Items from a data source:
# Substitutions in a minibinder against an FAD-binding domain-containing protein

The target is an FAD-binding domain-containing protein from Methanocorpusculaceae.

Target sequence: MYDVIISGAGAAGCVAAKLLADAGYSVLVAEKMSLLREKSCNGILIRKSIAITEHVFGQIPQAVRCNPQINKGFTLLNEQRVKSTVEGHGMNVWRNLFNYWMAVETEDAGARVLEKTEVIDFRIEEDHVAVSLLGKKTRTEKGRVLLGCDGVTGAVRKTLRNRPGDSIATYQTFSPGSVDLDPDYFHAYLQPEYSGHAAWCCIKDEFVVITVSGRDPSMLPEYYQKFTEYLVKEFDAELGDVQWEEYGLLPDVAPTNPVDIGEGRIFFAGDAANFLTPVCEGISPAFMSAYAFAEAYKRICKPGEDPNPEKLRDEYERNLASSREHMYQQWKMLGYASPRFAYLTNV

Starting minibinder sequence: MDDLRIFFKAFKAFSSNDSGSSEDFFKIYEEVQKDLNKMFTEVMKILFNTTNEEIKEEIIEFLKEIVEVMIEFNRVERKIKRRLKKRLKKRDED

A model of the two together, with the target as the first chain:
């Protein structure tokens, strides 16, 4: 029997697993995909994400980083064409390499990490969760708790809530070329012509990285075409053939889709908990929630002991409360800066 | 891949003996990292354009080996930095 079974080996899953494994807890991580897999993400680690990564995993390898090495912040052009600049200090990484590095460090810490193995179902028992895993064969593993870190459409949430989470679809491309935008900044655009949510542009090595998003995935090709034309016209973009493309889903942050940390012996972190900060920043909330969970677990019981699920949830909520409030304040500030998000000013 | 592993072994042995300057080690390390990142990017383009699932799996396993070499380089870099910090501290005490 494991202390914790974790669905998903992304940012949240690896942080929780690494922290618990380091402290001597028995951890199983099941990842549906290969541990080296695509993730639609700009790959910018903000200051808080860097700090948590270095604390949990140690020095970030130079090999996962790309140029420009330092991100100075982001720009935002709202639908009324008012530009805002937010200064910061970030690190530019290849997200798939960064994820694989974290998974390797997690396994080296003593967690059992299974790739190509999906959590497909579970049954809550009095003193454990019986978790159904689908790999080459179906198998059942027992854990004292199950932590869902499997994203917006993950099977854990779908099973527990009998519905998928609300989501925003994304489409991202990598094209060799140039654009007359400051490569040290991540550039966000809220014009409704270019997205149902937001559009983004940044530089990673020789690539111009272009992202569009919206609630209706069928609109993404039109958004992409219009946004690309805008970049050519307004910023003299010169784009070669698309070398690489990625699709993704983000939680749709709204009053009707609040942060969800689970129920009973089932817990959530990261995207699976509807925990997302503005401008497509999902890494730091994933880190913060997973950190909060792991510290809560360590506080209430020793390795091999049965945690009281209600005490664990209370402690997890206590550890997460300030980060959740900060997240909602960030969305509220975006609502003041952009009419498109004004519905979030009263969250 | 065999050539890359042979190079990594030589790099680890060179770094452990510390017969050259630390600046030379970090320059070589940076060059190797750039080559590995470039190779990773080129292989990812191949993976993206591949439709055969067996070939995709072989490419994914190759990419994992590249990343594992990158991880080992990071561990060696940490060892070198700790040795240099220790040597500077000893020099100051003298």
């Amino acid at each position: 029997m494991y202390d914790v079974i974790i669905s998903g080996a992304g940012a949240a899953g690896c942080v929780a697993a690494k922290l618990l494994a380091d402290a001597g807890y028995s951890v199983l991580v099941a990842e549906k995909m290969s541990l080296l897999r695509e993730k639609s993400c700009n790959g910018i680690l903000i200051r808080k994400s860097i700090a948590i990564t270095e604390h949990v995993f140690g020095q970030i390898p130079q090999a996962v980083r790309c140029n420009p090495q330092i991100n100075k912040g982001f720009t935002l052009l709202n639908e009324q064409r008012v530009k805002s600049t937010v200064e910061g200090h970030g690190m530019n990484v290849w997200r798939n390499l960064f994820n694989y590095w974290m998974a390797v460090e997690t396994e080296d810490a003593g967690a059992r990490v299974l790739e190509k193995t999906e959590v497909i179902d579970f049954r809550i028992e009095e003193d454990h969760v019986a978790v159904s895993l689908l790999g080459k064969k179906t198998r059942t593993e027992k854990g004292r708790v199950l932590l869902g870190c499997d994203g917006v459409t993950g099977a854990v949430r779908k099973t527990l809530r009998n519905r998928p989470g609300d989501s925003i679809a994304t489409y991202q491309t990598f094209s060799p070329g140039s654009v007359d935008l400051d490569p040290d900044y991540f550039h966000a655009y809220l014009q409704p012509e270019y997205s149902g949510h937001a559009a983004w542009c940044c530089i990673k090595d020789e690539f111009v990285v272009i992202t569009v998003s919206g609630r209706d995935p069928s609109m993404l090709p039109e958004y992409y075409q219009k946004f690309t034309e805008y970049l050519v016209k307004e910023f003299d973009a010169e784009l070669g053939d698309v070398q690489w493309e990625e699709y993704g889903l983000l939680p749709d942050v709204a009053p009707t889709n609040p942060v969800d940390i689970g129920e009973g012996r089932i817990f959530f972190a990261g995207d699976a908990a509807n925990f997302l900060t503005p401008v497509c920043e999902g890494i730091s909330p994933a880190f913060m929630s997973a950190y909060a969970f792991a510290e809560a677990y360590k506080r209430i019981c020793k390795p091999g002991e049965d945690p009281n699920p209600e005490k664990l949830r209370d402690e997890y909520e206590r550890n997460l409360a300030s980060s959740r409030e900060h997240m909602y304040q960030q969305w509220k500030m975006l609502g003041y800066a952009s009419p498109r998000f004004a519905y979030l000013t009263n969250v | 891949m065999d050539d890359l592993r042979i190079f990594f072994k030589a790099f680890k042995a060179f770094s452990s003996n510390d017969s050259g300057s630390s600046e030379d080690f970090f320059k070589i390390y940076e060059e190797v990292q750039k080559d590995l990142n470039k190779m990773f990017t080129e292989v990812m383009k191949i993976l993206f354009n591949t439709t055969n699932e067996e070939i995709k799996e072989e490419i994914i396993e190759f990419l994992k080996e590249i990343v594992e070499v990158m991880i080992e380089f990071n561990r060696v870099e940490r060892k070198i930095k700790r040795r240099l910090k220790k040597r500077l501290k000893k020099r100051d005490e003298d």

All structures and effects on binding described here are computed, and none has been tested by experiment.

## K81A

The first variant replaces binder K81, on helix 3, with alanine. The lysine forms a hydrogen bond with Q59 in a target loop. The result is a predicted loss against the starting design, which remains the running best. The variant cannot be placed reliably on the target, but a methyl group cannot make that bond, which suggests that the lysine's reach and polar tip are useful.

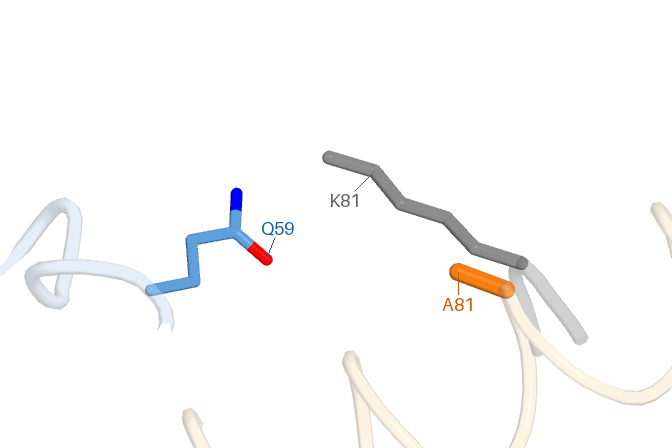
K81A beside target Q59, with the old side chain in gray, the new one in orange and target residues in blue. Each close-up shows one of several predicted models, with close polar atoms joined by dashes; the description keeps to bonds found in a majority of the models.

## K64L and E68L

## Directions
Only a number is wanted. Count the lines of the data that contain "sequence".

## Result
2